Key achievements during RP2 include:
• Completion of Material and Data Transfer Agreements (MDTAs) with participating cohorts, enabling large-scale shipment of case-cohort plasma samples to IARC (Estonian Biobank DTA finalisation is still pending).
• Centralisation of harmonised covariate and clinical datasets, and implementation of the Secure IT (SIT) platform at IARC, with Data Use Agreements (DUAs) with DISCERN partners in place.
• Establishment of an international cancer case series biorepository within DISCERN framework, expanded to include two additional countries (Spain and Italy), with samples and associated data fully integrated into the analytical pipeline.
• Completion of blood-based biomarker generation in ~3,000 case-series samples, including high-throughput proteomics (~1,500–1,700 proteins) and untargeted mass spectrometry.

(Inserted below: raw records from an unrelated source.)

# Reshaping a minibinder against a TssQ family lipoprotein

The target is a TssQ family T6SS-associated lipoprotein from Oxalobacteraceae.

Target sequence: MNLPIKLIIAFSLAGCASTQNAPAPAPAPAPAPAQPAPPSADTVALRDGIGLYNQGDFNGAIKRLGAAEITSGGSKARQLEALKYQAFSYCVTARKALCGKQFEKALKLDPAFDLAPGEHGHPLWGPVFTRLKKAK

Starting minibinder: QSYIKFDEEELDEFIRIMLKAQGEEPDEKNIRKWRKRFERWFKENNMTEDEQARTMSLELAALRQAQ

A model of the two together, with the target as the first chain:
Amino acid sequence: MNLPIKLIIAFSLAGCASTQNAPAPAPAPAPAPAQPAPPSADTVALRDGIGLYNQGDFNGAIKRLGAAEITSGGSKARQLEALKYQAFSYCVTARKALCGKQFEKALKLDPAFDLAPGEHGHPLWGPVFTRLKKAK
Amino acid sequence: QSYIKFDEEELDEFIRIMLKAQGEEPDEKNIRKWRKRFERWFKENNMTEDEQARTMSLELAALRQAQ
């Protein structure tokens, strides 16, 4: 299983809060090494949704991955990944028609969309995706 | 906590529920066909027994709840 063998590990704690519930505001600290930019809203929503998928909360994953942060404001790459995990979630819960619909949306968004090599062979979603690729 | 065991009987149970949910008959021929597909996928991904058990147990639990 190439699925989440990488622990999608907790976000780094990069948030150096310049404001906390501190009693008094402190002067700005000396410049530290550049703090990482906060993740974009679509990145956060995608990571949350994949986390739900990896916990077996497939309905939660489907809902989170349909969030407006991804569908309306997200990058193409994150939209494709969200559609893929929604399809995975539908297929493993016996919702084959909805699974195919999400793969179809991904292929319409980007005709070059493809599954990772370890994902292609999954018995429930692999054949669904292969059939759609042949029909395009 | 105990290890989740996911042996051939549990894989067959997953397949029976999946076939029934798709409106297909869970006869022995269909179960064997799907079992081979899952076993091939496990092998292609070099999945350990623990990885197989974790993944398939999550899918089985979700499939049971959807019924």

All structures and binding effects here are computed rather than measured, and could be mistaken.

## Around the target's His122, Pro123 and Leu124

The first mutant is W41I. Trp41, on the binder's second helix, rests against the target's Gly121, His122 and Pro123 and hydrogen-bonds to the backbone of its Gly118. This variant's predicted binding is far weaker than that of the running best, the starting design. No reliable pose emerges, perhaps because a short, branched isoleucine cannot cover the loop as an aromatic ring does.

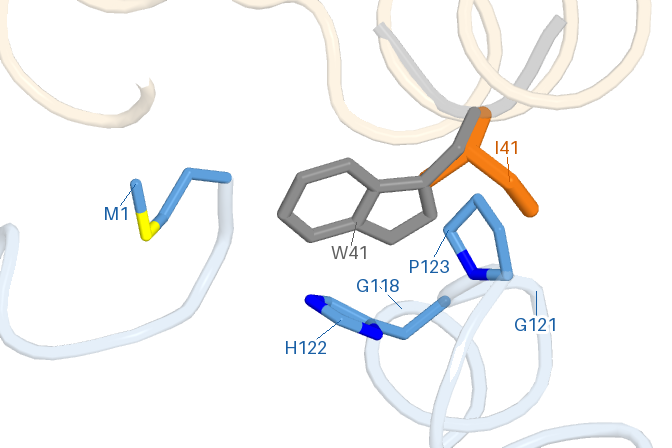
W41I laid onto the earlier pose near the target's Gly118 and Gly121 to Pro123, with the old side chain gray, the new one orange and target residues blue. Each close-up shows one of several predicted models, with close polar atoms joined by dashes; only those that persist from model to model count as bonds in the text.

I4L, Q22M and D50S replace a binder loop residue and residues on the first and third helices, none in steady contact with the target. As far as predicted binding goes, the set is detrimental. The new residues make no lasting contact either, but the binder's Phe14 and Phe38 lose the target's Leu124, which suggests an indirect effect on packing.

Similar proteomic profiling of up to 7000 proteins has also been completed in ~5,000 individuals from the EPIC cohort under a case-cohort design.
• Advances in analytical strategies led to the identification of circulating protein signatures associated with survival in the case series and with cancer risk in the EPIC case-cohort, for both renal and colorectal cancers.
• Completion of tissue-based analyses for the renal cancer case series, including spatial proteomics and deep sequencing. Substantial progress has been achieved for the remaining cancer sites. Significant advances have also been made in microbiome profiling of tumour and matched normal tissues, with data generated for approximately half of the targeted cases.
• Deployment of advanced statistical, federated, machine learning, and causal inference pipelines in WP5.
• Validation and application of hiPSC-derived organoid and reporter systems for mechanistic interrogation of suspected carcinogens.
• Continued dissemination activities through European and international patient networks and scientific fora.
At 36 months into our 5-year project, it's still early to report outcomes beyond the state of the art. However, foundational work is progressing well, as detailed in the technical report, setting the stage for future advancements.